— What the task requires —
With the records below as your source, retype each line exactly from the top down to the line that contains "This is the", and include that line.

— Collected data —
++++++++++
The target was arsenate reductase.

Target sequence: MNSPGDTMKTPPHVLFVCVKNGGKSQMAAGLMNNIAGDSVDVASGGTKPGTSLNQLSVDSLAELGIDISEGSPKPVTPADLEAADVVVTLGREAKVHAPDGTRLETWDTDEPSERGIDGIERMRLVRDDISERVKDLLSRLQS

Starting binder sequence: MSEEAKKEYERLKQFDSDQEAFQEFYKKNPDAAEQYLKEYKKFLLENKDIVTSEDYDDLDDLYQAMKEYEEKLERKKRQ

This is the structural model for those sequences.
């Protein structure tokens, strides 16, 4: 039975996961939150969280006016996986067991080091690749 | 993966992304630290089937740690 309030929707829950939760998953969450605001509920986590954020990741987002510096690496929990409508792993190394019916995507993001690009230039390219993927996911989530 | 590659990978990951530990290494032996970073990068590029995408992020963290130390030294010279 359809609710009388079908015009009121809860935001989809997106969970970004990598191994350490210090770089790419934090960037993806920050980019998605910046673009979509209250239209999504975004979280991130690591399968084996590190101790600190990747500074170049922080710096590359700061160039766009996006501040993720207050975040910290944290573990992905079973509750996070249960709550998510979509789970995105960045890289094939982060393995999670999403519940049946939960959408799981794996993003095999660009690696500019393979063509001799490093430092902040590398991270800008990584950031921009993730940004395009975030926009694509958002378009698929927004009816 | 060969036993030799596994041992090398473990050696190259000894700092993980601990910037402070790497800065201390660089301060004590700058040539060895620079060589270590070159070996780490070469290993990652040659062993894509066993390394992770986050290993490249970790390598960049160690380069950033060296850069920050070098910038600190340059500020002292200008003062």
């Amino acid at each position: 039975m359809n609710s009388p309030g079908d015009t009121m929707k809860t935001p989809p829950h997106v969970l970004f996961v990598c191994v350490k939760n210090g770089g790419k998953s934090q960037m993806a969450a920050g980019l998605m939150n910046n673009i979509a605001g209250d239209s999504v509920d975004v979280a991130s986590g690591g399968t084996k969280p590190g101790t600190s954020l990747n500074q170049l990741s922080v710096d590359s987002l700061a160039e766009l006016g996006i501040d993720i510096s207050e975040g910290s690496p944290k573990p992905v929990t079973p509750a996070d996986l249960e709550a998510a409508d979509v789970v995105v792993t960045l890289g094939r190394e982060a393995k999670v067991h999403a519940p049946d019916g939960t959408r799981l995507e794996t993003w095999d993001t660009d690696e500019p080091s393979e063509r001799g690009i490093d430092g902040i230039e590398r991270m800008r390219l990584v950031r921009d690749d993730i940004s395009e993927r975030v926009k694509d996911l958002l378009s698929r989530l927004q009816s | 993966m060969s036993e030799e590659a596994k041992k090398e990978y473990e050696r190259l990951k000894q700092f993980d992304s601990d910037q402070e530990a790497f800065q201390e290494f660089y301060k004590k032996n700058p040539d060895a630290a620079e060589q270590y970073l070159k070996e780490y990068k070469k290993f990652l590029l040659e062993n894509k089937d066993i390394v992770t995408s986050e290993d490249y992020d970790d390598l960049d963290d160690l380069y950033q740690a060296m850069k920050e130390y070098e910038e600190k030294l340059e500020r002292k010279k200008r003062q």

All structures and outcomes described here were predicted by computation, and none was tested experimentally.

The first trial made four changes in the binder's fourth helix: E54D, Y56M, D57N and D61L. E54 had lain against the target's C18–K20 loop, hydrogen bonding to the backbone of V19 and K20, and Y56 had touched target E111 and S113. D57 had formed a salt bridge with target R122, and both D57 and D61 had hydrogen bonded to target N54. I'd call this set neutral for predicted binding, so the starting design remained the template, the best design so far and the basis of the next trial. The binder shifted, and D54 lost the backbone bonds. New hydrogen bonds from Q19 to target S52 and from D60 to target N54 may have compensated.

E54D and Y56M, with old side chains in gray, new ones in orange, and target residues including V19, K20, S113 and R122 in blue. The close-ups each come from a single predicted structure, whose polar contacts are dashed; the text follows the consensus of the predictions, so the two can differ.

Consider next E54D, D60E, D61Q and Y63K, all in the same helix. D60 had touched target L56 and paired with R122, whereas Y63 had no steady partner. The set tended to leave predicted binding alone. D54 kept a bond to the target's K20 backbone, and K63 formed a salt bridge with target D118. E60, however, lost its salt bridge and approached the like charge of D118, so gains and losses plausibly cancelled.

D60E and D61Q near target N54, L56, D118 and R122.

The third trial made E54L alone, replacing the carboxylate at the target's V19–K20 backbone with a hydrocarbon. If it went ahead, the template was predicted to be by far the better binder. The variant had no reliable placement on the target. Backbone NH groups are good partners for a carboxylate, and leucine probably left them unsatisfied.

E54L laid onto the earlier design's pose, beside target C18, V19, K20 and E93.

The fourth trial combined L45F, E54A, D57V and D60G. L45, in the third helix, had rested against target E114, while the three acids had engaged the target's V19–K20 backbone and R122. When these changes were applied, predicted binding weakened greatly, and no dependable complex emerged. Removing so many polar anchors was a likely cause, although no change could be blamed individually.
++++++++++
— Answer space —
The target was arsenate reductase.

Target sequence: MNSPGDTMKTPPHVLFVCVKNGGKSQMAAGLMNNIAGDSVDVASGGTKPGTSLNQLSVDSLAELGIDISEGSPKPVTPADLEAADVVVTLGREAKVHAPDGTRLETWDTDEPSERGIDGIERMRLVRDDISERVKDLLSRLQS

Starting binder sequence: MSEEAKKEYERLKQFDSDQEAFQEFYKKNPDAAEQYLKEYKKFLLENKDIVTSEDYDDLDDLYQAMKEYEEKLERKKRQ

This is the structural model for those sequences.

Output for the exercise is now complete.